◆ Your objective ◆
Drop the pictures; give again exactly the lines from the one holding "Y104F removes only" through the end of the data.

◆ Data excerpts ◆

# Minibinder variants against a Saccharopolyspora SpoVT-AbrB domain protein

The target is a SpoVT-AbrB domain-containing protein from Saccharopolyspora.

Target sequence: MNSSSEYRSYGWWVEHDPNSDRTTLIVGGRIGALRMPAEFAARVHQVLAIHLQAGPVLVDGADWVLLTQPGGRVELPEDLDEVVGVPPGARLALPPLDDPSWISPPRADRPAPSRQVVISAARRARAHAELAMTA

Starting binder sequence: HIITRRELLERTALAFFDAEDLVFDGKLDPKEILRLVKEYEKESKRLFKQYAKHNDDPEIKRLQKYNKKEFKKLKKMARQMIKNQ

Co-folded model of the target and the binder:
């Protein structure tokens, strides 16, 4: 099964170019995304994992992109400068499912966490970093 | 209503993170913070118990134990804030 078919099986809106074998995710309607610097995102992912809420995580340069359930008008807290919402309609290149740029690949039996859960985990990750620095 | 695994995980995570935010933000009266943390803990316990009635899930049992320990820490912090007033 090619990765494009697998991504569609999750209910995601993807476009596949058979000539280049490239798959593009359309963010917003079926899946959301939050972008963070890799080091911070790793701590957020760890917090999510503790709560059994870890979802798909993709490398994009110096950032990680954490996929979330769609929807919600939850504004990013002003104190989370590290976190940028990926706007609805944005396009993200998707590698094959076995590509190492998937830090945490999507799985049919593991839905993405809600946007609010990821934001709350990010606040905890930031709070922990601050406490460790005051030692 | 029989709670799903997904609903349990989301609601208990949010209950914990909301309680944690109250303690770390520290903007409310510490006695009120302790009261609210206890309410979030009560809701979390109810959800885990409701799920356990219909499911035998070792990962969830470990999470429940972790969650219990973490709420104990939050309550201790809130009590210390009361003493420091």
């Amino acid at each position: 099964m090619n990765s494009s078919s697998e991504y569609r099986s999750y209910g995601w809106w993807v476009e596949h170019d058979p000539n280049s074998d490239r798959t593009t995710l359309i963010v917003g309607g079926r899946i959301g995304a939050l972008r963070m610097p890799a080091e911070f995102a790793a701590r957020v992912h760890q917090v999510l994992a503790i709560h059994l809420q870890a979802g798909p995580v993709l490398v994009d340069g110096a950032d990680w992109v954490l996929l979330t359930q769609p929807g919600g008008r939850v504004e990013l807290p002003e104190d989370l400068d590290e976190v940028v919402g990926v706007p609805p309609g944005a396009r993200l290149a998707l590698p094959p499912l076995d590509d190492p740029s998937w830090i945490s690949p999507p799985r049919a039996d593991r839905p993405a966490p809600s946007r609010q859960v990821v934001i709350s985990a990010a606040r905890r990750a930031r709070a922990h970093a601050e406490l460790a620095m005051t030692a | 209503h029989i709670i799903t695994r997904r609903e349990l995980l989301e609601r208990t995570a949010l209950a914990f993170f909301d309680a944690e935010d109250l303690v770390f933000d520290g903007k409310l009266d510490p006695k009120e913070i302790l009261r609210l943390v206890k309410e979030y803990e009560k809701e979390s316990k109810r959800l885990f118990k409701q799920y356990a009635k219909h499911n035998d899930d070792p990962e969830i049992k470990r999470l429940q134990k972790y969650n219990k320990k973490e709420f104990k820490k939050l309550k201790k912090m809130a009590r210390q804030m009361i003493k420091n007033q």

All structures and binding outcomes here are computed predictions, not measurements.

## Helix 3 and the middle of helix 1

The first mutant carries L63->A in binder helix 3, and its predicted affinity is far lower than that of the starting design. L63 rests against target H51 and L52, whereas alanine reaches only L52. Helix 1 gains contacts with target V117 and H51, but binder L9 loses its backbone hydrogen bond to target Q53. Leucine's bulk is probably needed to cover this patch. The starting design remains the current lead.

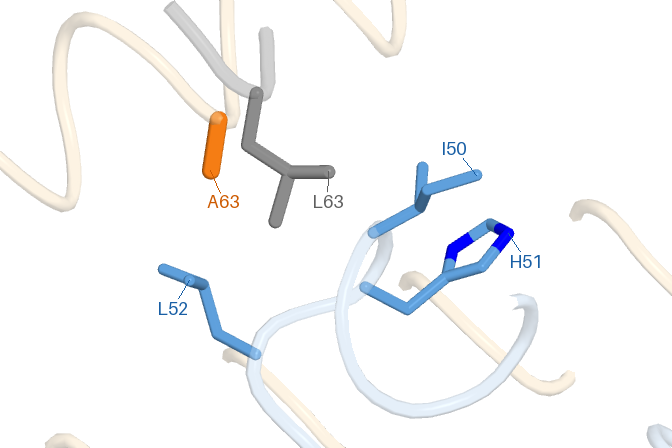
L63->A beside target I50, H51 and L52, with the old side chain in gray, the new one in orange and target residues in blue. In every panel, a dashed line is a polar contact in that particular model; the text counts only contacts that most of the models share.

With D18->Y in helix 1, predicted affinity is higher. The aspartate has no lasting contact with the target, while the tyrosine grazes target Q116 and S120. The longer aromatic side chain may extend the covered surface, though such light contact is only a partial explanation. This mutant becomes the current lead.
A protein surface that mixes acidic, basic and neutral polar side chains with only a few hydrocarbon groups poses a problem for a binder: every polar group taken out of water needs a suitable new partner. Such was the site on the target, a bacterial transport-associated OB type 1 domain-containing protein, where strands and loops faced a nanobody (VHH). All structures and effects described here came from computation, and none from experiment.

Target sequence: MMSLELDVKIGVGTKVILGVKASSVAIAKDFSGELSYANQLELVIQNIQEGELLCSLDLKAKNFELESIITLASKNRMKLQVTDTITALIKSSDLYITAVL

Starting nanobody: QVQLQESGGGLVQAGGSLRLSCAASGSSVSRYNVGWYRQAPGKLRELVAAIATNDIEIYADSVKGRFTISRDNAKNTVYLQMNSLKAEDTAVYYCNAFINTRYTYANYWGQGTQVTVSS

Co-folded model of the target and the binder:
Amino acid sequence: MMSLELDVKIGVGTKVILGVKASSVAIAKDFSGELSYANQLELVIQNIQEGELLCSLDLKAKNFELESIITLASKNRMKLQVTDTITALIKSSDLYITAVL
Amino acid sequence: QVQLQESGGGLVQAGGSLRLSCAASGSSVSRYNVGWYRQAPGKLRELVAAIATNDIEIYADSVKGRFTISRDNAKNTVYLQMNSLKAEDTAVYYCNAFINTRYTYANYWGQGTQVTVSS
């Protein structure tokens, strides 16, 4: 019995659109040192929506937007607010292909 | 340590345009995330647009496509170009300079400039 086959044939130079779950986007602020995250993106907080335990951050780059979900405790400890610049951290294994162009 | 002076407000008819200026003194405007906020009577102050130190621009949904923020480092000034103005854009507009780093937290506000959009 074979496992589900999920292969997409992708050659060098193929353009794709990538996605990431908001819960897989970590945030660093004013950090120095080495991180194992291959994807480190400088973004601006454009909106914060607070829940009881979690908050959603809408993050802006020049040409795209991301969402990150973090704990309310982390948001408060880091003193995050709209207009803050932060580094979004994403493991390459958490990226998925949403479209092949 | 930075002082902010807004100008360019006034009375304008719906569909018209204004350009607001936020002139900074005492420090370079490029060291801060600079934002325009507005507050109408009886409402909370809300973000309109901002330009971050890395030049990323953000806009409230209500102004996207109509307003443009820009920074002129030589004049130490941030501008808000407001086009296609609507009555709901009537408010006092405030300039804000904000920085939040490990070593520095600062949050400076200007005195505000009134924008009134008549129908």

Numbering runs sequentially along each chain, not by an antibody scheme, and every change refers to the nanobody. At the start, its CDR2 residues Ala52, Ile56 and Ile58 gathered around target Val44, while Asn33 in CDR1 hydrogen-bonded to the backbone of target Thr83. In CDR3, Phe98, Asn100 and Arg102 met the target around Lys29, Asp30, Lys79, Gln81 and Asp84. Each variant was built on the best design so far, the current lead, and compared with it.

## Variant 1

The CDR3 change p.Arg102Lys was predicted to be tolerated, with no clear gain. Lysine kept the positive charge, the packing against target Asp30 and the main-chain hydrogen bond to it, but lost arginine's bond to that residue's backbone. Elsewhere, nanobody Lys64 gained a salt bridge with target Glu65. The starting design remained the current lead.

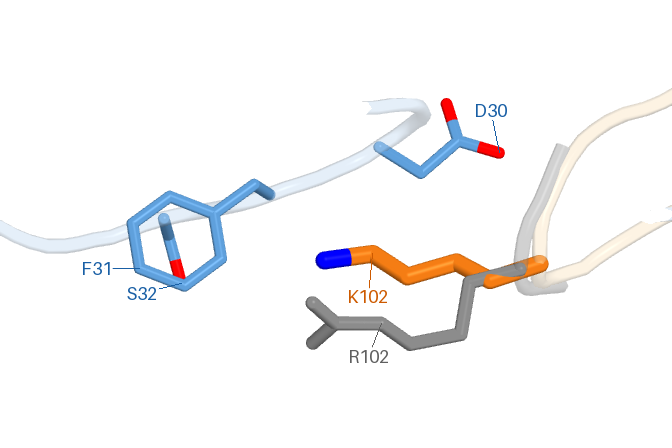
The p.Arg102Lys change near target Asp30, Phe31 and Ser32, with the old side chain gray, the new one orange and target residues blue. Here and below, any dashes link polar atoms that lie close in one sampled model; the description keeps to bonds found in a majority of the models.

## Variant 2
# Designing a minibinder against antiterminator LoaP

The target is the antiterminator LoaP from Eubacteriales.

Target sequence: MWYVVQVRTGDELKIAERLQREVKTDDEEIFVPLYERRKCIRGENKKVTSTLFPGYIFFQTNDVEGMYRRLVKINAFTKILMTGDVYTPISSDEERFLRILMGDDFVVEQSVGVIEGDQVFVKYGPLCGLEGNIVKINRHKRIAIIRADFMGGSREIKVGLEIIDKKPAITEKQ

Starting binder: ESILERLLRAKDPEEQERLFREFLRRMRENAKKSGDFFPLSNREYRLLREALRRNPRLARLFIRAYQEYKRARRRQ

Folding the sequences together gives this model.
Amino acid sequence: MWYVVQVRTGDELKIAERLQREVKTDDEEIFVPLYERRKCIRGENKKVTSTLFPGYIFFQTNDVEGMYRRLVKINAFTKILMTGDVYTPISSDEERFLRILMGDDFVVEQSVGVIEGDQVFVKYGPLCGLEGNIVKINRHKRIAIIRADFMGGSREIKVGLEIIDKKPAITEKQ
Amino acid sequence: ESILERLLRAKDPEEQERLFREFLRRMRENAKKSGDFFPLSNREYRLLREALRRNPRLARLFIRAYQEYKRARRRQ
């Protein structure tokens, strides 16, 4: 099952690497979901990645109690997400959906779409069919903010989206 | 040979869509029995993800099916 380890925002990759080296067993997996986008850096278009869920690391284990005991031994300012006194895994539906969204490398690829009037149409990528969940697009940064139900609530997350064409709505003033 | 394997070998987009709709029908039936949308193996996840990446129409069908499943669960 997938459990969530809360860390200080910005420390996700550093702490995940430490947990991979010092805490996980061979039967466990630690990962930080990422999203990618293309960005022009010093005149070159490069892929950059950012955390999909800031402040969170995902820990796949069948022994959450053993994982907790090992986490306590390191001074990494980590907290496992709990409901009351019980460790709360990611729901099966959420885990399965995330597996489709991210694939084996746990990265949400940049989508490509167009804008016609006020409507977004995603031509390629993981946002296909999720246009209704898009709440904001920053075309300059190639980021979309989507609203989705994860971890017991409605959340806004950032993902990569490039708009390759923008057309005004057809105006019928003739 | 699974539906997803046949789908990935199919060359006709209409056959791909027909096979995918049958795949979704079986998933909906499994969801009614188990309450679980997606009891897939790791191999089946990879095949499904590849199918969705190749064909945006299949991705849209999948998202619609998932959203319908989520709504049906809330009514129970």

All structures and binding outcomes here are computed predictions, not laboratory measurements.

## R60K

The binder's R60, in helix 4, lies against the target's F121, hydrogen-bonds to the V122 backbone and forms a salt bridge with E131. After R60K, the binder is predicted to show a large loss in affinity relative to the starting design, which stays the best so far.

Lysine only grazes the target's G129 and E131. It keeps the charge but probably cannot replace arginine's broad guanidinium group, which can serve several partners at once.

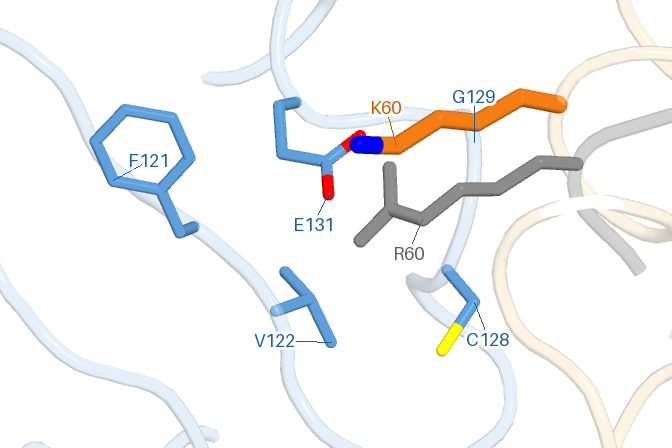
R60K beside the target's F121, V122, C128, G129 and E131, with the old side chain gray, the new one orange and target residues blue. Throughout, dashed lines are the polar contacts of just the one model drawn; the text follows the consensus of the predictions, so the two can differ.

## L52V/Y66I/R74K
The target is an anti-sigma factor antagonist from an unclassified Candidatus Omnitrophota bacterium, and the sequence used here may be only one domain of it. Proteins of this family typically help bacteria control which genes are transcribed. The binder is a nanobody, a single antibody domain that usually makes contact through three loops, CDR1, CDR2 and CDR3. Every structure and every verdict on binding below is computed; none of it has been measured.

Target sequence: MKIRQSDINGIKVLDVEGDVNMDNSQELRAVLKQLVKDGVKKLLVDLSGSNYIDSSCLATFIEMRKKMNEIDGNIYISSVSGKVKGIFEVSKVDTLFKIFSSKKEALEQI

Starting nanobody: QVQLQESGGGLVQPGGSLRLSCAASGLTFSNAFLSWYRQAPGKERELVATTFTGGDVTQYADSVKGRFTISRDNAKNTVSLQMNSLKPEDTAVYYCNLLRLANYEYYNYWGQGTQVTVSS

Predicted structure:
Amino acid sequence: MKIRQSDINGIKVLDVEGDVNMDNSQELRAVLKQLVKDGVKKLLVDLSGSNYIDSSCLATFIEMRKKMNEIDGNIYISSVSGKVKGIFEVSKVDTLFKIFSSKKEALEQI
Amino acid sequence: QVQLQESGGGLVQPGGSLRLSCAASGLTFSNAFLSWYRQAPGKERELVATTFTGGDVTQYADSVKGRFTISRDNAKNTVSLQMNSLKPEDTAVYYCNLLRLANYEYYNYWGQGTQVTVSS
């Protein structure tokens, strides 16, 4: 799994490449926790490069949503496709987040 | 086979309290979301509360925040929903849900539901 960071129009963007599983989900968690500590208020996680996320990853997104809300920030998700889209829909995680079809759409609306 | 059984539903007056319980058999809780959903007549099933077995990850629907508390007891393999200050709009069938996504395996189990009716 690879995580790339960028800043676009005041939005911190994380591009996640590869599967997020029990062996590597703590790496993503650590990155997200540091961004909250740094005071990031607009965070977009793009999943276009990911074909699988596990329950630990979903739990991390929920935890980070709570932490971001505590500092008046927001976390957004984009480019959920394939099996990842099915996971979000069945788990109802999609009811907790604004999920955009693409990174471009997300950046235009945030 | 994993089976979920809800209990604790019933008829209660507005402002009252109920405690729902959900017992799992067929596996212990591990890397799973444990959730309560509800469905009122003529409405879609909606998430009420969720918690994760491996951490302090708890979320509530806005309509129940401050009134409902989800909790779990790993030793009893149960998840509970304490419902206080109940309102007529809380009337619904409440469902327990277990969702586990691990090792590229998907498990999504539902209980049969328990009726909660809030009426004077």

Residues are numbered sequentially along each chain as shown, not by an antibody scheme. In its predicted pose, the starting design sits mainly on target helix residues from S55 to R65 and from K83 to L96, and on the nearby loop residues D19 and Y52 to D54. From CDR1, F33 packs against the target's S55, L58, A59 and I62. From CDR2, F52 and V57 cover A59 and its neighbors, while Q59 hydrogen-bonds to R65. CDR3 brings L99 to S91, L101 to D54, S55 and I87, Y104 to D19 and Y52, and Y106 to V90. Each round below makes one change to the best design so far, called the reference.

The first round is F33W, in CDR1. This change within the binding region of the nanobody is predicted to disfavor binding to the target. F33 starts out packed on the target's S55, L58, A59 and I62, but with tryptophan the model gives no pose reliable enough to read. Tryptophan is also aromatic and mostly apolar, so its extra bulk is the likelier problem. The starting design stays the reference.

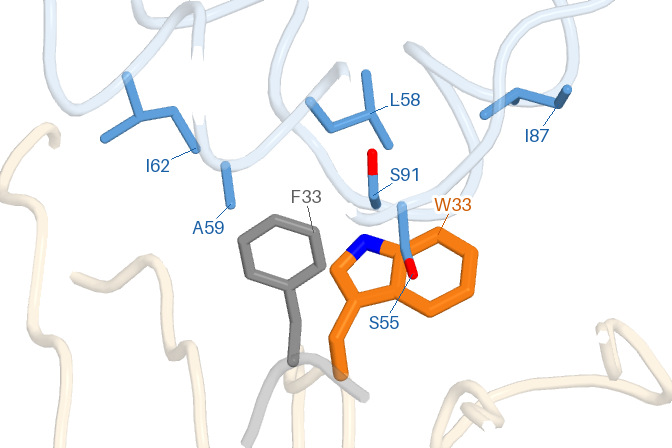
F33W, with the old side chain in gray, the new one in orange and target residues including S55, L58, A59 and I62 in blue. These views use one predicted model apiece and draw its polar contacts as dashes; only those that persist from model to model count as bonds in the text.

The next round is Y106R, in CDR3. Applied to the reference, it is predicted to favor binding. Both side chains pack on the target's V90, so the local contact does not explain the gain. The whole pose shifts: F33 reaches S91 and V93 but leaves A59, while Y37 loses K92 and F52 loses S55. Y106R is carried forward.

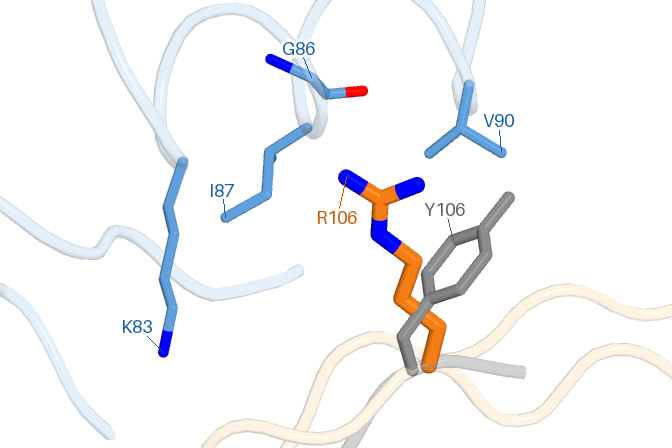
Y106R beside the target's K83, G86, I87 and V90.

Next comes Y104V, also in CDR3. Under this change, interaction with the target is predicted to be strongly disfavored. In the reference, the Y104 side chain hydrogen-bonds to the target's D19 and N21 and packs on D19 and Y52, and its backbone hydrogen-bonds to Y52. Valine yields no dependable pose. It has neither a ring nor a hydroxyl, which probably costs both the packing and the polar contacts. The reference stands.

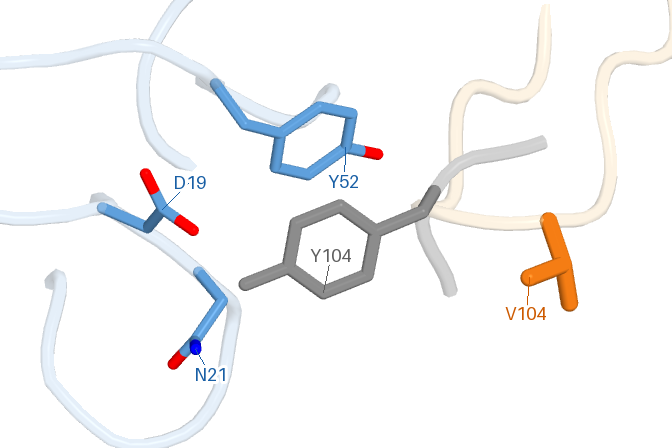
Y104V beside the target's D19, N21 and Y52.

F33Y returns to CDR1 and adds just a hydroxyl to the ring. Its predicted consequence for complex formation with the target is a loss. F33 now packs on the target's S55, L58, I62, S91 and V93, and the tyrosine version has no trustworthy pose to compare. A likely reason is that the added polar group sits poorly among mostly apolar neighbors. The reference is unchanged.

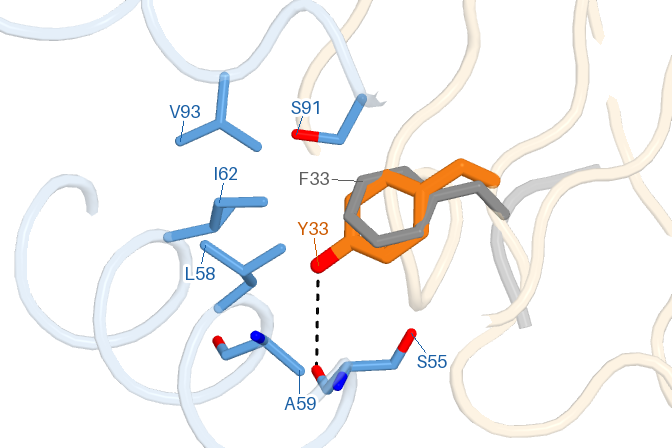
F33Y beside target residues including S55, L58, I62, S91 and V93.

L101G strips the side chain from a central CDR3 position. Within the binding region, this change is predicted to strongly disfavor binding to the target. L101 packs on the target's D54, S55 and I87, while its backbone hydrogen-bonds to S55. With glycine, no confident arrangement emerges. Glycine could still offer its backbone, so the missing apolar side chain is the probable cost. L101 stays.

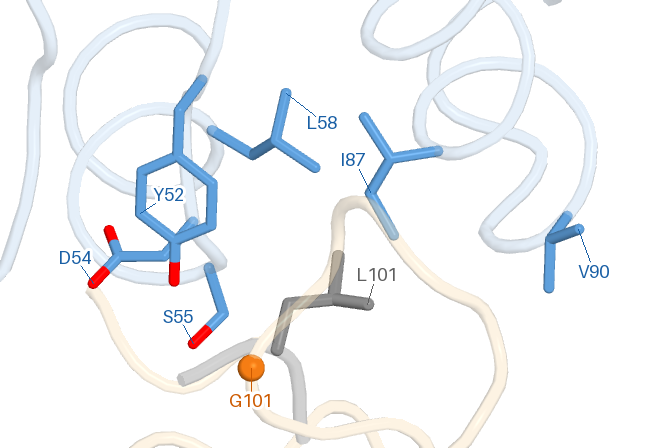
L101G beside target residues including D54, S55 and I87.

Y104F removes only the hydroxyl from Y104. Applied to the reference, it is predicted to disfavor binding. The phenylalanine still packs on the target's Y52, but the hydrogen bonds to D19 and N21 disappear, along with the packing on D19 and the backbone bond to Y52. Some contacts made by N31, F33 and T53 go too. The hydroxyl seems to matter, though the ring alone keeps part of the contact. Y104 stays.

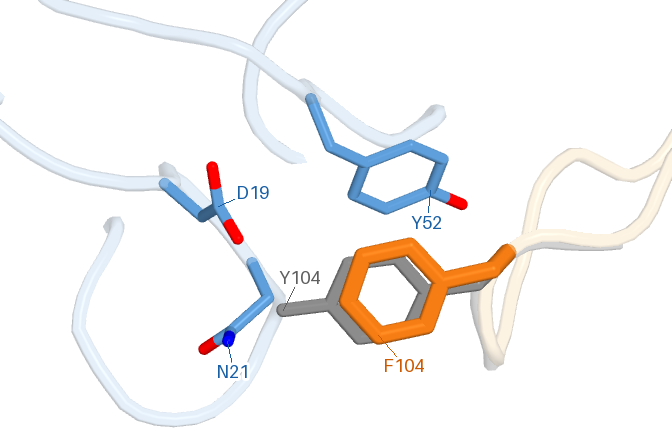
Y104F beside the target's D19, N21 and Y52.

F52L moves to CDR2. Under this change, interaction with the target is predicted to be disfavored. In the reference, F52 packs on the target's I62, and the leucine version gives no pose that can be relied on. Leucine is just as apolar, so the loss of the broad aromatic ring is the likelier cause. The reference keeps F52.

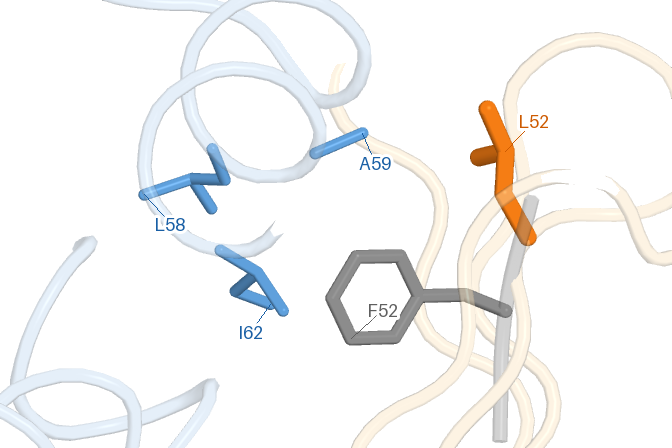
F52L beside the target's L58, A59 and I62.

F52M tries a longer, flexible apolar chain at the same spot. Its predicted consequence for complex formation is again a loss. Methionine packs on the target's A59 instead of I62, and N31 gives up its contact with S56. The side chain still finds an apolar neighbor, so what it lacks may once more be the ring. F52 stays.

◆ Response area ◆
Y104F removes only the hydroxyl from Y104. Applied to the reference, it is predicted to disfavor binding. The phenylalanine still packs on the target's Y52, but the hydrogen bonds to D19 and N21 disappear, along with the packing on D19 and the backbone bond to Y52. Some contacts made by N31, F33 and T53 go too. The hydroxyl seems to matter, though the ring alone keeps part of the contact. Y104 stays.

Y104F beside the target's D19, N21 and Y52.

F52L moves to CDR2. Under this change, interaction with the target is predicted to be disfavored. In the reference, F52 packs on the target's I62, and the leucine version gives no pose that can be relied on. Leucine is just as apolar, so the loss of the broad aromatic ring is the likelier cause. The reference keeps F52.

F52L beside the target's L58, A59 and I62.

F52M tries a longer, flexible apolar chain at the same spot. Its predicted consequence for complex formation is again a loss. Methionine packs on the target's A59 instead of I62, and N31 gives up its contact with S56. The side chain still finds an apolar neighbor, so what it lacks may once more be the ring. F52 stays.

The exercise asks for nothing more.